Les plus fréquentes sont cartilagineuses : exostose ostéogénique et chondrome ; ces tumeurs peuvent d'ailleurs être multiples dans le cadre de maladies familiales (maladie des exostoses multiples, et enchondromatoses multiples).
Les tumeurs osseuses bénignes peuvent également se développer à partir de la lignée ostéoblastique qu'il s'agisse de l'ostéome ostéoide, ou de l'ostéoblastome qui se rencontre plus fréquemment chez l'adulte jeune. Un certain nombre de tumeurs osseuses bénignes sont plus rares qu'il s'agisse du fibrome desmoplasique, du fibrome non ossifiant, fibrome chondromyxoide, du chondroblastome, ou du lipome intra-osseux.

La tumeur à cellules géantes occupe une place à part dans les tumeurs osseuses bénignes car son potentiel évolutif est incertain, et les problèmes thérapeutiques sont particulièrement difficile.

Parmi les dystrophies pseudotumorales, certaines doivent être connues car elles posent des problèmes

Les tumeurs malignes :

Les sarcomes osseux les plus fréquents sont l'ostéosarcome, le chondrosarcome, le sarcome d'Ewing, le fibrosarcome et l'histiocytofibrome malin.
Certaines tumeurs sont évoquées dans des localisations particulières (chordome, adamantinome).
D'autres sarcomes osseux sont beaucoup plus rares : sarcome à cellules géantes, angiosarcome, léiomyosarcome, liposarcome, rhabdomyosarcome osseux ...

Les sarcomes osseux sont souvent hétérogènes, ce qui ne facilite pas leur diagnostic précis.
L'ostéosarcome se définit comme étant une tumeur qui sécrète de l'os. Tout sarcome secrétant de l'os est un ostéosarcome même si plus de 90 % de sa masse est représentée par un contingent cartilagineux (ostéosarcome chondroblastique particulièrement fréquent dans les tumeurs iliaques).

  1. Lorsqu'un sarcome osseux comporte de nombreux éléments chondroides, et qu'il ne fabrique pas d'os, il s'agit d'un chondrosarcome.
  2. Lorsqu'un sarcome ne comporte pas d'élément ostéoblastique ni d'élément chondroide, et qu'il existe un tissu fibreux tumoral abondant, il s'agit d'un fibrosarcome.

Cette nomenclature hiérarchique arbitraire des différents composants de l'os a le mérite de souligner la valeur pronostique très différente de chacun d'entre eux. Schématiquement, l'ostéosarcome prédispose aux métastases (essentiellement pulmonaires), le chondrosarcome aux récidives locales.

Les sarcomes des parties molles les plus fréquents sont les liposarcomes, les histiocytofibromes malins, les synovialosarcomes et les rhabdomyosarcomes, qu'il s'agisse des rhabdomyosarcomes de l'enfant (habituellement embryonnaires) ou des rhabdomyosarcomes de l'adulte.
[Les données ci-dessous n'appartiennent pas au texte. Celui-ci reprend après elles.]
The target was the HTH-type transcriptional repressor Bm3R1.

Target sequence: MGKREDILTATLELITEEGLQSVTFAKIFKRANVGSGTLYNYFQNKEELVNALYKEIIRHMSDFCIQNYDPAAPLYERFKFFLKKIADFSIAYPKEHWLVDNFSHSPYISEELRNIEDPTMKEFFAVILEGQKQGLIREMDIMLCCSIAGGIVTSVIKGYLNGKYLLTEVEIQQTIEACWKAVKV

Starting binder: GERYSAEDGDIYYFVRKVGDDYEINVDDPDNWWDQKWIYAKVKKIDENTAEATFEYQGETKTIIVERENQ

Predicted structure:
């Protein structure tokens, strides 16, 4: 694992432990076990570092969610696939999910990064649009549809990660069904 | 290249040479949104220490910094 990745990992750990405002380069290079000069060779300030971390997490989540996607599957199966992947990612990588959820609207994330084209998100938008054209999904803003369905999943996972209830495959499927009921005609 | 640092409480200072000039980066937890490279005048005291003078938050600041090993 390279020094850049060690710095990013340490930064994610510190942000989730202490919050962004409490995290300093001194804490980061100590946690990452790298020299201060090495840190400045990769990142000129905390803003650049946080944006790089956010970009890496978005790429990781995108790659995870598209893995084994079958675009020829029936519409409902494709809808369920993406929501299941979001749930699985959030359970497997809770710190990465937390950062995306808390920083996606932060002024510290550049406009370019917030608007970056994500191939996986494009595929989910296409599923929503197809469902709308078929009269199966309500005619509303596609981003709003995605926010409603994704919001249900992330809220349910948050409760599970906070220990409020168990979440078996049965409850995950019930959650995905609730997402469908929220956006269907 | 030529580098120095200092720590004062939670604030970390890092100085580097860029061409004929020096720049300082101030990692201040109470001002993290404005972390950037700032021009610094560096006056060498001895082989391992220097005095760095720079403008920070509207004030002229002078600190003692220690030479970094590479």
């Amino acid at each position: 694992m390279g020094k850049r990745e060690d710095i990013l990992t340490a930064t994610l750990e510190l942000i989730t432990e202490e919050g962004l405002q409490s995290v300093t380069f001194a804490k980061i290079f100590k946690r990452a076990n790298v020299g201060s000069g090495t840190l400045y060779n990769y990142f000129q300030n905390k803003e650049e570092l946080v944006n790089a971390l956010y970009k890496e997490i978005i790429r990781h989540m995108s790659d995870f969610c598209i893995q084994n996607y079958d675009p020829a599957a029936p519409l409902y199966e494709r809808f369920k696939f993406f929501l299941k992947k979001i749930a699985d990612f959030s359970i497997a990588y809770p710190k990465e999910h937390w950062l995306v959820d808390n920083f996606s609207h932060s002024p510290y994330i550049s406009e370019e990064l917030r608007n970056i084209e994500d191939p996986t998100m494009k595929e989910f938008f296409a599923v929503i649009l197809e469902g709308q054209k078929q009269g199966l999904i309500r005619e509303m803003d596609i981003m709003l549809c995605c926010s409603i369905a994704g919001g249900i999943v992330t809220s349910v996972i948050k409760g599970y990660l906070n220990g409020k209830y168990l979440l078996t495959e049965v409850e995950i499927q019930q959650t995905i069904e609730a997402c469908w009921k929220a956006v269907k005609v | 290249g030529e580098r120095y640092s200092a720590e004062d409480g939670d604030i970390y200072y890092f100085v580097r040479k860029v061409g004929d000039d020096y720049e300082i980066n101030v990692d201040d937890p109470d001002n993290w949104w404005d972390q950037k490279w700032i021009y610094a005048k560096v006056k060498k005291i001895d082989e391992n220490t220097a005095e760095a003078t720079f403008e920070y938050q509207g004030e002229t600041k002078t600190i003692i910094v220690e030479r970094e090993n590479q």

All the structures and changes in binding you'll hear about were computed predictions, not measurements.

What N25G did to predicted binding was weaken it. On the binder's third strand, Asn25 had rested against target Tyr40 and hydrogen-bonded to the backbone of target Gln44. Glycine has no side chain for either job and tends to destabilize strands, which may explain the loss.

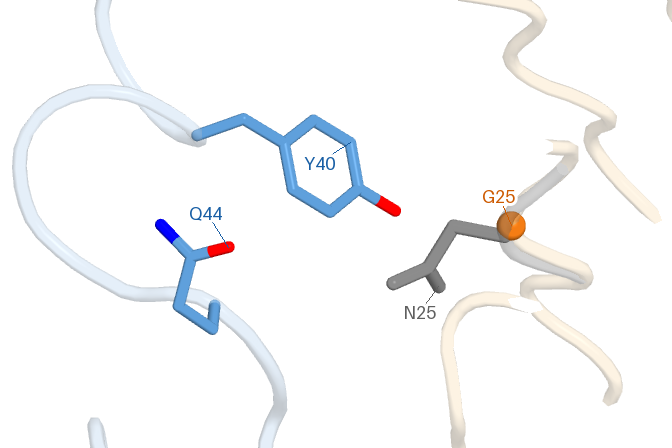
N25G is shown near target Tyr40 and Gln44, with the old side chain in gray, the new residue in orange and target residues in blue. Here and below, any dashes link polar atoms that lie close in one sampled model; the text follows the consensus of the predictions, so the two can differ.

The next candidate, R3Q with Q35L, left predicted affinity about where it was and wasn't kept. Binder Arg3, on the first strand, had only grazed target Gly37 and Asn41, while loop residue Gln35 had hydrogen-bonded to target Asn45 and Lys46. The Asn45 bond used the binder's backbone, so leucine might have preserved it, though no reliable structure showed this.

La distinction entre les différents types de sarcomes des parties molles est souvent difficile et a beaucoup bénéficié de l'emploi systématique de marqueurs cellulaires. Cependant la relecture systématique des préparations histologiques de malades biopsiés dans d'autres centres, révèlent des surprises dans plus de 25 % des cas.